→ EXERCISE OBJECTIVE
Two lines in the data below mark the range: the one with "Q18W/F72I scored far" and the one with "Q18W laid onto". Return both, along with every line between them, exactly.

→ SOURCE MATERIAL
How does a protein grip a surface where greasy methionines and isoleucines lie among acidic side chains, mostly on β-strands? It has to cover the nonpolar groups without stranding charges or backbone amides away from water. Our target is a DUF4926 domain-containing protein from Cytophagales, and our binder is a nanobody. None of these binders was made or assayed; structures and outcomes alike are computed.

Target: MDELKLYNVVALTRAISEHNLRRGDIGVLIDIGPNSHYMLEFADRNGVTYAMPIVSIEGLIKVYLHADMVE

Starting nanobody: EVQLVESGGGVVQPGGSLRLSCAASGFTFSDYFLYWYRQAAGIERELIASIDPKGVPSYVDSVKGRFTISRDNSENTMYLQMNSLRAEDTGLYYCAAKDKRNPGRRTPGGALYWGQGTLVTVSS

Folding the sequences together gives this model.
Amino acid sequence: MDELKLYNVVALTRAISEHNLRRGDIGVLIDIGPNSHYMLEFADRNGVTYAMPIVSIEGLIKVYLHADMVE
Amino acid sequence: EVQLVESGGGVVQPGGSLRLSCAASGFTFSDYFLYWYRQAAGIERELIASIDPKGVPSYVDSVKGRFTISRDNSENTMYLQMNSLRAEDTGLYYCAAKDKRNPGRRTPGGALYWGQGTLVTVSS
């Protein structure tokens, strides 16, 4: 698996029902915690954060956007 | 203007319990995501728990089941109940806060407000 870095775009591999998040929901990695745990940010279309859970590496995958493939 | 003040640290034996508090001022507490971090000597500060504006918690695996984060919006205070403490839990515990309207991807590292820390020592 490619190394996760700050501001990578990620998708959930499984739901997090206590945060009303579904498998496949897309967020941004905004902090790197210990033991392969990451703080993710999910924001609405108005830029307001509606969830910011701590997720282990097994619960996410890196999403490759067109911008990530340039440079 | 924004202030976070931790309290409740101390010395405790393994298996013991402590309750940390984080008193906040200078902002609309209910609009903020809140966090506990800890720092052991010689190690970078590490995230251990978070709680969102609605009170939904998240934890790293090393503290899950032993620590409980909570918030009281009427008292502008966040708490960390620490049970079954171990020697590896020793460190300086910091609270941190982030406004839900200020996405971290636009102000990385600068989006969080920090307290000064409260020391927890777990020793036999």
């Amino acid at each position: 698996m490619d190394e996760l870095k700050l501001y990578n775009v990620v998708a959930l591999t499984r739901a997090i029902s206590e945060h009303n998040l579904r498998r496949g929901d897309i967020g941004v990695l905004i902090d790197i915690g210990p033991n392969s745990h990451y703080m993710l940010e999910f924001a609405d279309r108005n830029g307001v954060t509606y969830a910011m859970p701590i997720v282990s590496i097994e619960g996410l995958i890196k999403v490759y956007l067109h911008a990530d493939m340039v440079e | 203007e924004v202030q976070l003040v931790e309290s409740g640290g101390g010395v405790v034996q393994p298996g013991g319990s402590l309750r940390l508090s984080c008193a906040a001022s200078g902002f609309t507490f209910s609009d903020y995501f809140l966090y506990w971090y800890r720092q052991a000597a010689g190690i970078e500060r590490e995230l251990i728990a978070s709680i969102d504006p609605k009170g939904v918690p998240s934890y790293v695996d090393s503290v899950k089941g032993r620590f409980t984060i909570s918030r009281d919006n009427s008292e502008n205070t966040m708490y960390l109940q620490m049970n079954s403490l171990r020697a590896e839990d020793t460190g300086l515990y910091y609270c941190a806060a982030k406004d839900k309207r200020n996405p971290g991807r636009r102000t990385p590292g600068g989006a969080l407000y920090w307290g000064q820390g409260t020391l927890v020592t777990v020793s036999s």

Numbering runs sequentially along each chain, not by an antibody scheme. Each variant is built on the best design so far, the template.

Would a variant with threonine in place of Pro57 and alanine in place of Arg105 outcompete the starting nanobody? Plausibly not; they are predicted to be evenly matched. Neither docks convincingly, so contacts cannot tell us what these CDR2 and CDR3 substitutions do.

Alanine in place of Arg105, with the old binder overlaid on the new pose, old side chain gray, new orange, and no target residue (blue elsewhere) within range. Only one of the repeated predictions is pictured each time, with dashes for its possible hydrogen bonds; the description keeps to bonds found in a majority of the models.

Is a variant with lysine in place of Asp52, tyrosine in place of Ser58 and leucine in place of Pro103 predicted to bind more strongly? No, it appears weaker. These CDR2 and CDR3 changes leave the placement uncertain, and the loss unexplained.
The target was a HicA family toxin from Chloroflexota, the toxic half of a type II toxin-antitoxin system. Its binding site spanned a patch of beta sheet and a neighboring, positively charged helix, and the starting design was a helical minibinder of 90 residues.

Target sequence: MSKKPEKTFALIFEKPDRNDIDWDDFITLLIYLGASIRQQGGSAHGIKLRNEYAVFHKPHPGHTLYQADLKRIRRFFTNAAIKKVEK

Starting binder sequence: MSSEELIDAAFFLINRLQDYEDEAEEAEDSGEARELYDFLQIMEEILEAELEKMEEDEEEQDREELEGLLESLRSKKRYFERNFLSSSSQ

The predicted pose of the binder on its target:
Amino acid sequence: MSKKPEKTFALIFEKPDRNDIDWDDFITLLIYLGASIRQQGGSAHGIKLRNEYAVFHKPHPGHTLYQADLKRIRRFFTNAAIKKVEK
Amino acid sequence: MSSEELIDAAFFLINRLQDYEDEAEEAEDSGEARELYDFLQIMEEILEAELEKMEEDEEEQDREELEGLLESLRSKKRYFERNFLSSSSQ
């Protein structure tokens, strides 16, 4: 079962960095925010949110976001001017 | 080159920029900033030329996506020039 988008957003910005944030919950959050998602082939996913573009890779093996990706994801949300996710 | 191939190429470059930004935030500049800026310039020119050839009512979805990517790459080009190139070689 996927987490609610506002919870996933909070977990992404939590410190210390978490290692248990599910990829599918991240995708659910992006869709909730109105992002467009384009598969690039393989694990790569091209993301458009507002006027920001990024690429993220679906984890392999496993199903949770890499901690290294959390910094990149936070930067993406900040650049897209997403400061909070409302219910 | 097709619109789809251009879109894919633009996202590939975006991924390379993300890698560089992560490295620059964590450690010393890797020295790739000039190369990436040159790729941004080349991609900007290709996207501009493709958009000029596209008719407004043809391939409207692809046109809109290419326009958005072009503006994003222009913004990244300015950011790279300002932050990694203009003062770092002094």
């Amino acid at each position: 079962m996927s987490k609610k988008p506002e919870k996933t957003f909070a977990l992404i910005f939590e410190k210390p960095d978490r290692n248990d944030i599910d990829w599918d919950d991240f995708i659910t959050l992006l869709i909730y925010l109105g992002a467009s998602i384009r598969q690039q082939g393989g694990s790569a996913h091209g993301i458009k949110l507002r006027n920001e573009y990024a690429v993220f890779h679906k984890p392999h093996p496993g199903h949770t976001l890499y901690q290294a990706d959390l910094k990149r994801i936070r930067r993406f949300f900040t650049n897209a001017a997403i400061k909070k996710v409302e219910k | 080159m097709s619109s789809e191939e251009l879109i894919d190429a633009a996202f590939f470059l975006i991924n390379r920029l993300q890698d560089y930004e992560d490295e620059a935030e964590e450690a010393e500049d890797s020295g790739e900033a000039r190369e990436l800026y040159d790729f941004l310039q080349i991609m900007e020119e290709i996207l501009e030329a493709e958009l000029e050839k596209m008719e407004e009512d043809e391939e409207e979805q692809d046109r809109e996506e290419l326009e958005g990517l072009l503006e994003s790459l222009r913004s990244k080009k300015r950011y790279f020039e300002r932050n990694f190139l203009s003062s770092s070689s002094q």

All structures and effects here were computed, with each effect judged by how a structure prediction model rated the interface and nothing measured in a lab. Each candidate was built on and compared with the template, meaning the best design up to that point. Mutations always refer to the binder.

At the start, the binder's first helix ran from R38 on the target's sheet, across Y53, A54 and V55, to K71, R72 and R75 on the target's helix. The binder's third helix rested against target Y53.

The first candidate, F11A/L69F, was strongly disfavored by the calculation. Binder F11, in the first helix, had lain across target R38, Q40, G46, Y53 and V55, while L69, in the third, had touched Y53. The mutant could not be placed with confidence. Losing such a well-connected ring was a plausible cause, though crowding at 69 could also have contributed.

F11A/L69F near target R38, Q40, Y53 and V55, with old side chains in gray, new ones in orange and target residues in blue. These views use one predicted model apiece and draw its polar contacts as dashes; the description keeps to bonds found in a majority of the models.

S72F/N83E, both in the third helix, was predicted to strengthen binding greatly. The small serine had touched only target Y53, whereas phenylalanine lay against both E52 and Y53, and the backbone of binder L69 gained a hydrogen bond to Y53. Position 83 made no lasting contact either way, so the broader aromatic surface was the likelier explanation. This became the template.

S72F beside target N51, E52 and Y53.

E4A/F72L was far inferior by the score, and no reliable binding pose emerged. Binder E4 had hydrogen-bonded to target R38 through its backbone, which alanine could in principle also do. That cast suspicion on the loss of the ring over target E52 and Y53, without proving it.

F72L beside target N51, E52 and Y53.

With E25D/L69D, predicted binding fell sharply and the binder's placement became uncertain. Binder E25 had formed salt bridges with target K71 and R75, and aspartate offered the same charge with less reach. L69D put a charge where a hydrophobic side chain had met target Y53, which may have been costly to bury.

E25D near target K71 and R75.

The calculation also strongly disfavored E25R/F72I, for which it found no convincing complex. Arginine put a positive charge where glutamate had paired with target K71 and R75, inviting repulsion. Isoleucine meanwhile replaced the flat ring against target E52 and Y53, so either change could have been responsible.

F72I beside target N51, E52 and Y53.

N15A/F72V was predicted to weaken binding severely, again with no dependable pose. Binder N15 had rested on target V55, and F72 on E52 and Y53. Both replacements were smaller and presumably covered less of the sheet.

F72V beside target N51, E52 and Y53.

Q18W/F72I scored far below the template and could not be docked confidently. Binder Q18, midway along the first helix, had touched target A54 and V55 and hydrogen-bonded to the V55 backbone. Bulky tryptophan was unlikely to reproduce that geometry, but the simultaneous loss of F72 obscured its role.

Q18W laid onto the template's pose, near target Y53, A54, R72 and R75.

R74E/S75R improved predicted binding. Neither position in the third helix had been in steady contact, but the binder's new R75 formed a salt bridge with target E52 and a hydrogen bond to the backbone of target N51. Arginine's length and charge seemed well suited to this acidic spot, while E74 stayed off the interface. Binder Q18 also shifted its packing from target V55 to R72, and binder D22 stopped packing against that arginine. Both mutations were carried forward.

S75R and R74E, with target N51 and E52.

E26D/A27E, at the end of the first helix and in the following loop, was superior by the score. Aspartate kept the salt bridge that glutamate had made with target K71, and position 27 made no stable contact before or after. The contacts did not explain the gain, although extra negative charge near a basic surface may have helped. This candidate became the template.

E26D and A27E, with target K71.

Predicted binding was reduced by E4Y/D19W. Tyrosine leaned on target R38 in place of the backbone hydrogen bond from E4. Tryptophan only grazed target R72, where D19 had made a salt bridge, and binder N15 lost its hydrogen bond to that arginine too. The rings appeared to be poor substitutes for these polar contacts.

→ RESULT OF THIS TASK
Q18W/F72I scored far below the template and could not be docked confidently. Binder Q18, midway along the first helix, had touched target A54 and V55 and hydrogen-bonded to the V55 backbone. Bulky tryptophan was unlikely to reproduce that geometry, but the simultaneous loss of F72 obscured its role.

Q18W laid onto the template's pose, near target Y53, A54, R72 and R75.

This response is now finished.